- **To do**
Although the entries hold pictures, only their words are printed back, exactly as given.

+ + + + + + +

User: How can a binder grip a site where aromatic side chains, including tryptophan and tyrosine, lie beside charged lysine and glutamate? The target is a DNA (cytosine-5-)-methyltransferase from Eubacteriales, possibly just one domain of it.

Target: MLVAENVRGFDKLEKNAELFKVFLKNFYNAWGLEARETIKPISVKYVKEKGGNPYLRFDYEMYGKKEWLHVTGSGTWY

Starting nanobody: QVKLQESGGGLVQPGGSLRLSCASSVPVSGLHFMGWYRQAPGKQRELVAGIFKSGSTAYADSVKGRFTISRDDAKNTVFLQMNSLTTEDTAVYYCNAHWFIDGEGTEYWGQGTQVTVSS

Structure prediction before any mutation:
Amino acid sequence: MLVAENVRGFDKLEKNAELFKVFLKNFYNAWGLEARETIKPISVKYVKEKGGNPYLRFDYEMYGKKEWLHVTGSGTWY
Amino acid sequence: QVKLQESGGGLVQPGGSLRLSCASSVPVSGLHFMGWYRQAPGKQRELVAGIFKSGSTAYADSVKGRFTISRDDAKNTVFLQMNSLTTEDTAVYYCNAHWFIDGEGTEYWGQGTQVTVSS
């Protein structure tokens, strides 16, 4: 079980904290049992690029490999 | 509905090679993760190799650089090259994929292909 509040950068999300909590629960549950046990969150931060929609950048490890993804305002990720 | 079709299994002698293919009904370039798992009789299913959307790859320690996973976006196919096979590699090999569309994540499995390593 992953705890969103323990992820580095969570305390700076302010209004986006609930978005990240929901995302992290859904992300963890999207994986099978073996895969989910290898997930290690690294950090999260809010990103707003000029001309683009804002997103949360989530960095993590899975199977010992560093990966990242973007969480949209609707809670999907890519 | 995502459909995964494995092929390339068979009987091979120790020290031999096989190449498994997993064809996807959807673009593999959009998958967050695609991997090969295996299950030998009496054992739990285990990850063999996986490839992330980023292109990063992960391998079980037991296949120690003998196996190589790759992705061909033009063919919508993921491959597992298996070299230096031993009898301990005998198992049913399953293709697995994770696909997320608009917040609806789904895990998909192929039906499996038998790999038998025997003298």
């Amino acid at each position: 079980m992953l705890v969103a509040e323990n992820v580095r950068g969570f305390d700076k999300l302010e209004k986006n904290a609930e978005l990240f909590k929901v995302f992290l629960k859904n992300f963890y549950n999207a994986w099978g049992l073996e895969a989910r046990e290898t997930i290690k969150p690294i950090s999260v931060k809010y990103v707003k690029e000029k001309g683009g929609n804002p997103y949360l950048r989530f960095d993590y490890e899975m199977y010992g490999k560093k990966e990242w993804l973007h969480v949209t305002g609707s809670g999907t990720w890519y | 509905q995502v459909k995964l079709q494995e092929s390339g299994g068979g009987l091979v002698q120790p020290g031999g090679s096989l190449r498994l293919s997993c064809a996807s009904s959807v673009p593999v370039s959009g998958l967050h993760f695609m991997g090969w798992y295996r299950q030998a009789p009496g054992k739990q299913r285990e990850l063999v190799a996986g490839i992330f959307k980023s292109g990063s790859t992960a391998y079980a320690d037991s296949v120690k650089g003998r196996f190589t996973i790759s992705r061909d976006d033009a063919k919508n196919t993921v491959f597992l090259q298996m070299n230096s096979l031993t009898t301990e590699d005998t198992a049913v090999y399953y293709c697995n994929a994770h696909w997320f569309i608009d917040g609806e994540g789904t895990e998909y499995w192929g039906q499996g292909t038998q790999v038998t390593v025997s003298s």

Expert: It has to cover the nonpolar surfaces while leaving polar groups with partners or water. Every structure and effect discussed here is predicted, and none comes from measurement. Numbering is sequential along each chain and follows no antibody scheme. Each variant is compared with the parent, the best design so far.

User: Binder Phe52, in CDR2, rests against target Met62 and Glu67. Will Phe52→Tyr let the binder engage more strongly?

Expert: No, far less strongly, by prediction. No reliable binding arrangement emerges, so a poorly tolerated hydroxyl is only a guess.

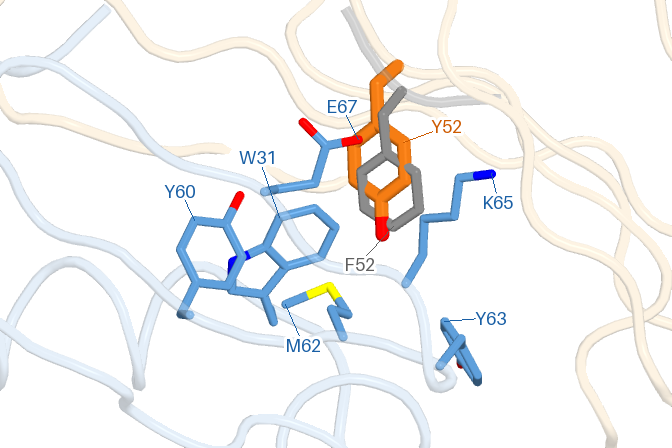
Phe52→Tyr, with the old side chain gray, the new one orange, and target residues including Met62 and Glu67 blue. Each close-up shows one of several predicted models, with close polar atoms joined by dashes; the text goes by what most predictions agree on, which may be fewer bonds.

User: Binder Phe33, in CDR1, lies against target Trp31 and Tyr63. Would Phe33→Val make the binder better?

+ + + + + + +

- **Solution to this problem**
User: How can a binder grip a site where aromatic side chains, including tryptophan and tyrosine, lie beside charged lysine and glutamate? The target is a DNA (cytosine-5-)-methyltransferase from Eubacteriales, possibly just one domain of it.

Target: MLVAENVRGFDKLEKNAELFKVFLKNFYNAWGLEARETIKPISVKYVKEKGGNPYLRFDYEMYGKKEWLHVTGSGTWY

Starting nanobody: QVKLQESGGGLVQPGGSLRLSCASSVPVSGLHFMGWYRQAPGKQRELVAGIFKSGSTAYADSVKGRFTISRDDAKNTVFLQMNSLTTEDTAVYYCNAHWFIDGEGTEYWGQGTQVTVSS

Structure prediction before any mutation:
Amino acid sequence: MLVAENVRGFDKLEKNAELFKVFLKNFYNAWGLEARETIKPISVKYVKEKGGNPYLRFDYEMYGKKEWLHVTGSGTWY
Amino acid sequence: QVKLQESGGGLVQPGGSLRLSCASSVPVSGLHFMGWYRQAPGKQRELVAGIFKSGSTAYADSVKGRFTISRDDAKNTVFLQMNSLTTEDTAVYYCNAHWFIDGEGTEYWGQGTQVTVSS
């Protein structure tokens, strides 16, 4: 079980904290049992690029490999 | 509905090679993760190799650089090259994929292909 509040950068999300909590629960549950046990969150931060929609950048490890993804305002990720 | 079709299994002698293919009904370039798992009789299913959307790859320690996973976006196919096979590699090999569309994540499995390593 992953705890969103323990992820580095969570305390700076302010209004986006609930978005990240929901995302992290859904992300963890999207994986099978073996895969989910290898997930290690690294950090999260809010990103707003000029001309683009804002997103949360989530960095993590899975199977010992560093990966990242973007969480949209609707809670999907890519 | 995502459909995964494995092929390339068979009987091979120790020290031999096989190449498994997993064809996807959807673009593999959009998958967050695609991997090969295996299950030998009496054992739990285990990850063999996986490839992330980023292109990063992960391998079980037991296949120690003998196996190589790759992705061909033009063919919508993921491959597992298996070299230096031993009898301990005998198992049913399953293709697995994770696909997320608009917040609806789904895990998909192929039906499996038998790999038998025997003298």
């Amino acid at each position: 079980m992953l705890v969103a509040e323990n992820v580095r950068g969570f305390d700076k999300l302010e209004k986006n904290a609930e978005l990240f909590k929901v995302f992290l629960k859904n992300f963890y549950n999207a994986w099978g049992l073996e895969a989910r046990e290898t997930i290690k969150p690294i950090s999260v931060k809010y990103v707003k690029e000029k001309g683009g929609n804002p997103y949360l950048r989530f960095d993590y490890e899975m199977y010992g490999k560093k990966e990242w993804l973007h969480v949209t305002g609707s809670g999907t990720w890519y | 509905q995502v459909k995964l079709q494995e092929s390339g299994g068979g009987l091979v002698q120790p020290g031999g090679s096989l190449r498994l293919s997993c064809a996807s009904s959807v673009p593999v370039s959009g998958l967050h993760f695609m991997g090969w798992y295996r299950q030998a009789p009496g054992k739990q299913r285990e990850l063999v190799a996986g490839i992330f959307k980023s292109g990063s790859t992960a391998y079980a320690d037991s296949v120690k650089g003998r196996f190589t996973i790759s992705r061909d976006d033009a063919k919508n196919t993921v491959f597992l090259q298996m070299n230096s096979l031993t009898t301990e590699d005998t198992a049913v090999y399953y293709c697995n994929a994770h696909w997320f569309i608009d917040g609806e994540g789904t895990e998909y499995w192929g039906q499996g292909t038998q790999v038998t390593v025997s003298s």

Expert: It has to cover the nonpolar surfaces while leaving polar groups with partners or water. Every structure and effect discussed here is predicted, and none comes from measurement. Numbering is sequential along each chain and follows no antibody scheme. Each variant is compared with the parent, the best design so far.

User: Binder Phe52, in CDR2, rests against target Met62 and Glu67. Will Phe52→Tyr let the binder engage more strongly?

Expert: No, far less strongly, by prediction. No reliable binding arrangement emerges, so a poorly tolerated hydroxyl is only a guess.

Phe52→Tyr, with the old side chain gray, the new one orange, and target residues including Met62 and Glu67 blue. Each close-up shows one of several predicted models, with close polar atoms joined by dashes; the text goes by what most predictions agree on, which may be fewer bonds.

User: Binder Phe33, in CDR1, lies against target Trp31 and Tyr63. Would Phe33→Val make the binder better?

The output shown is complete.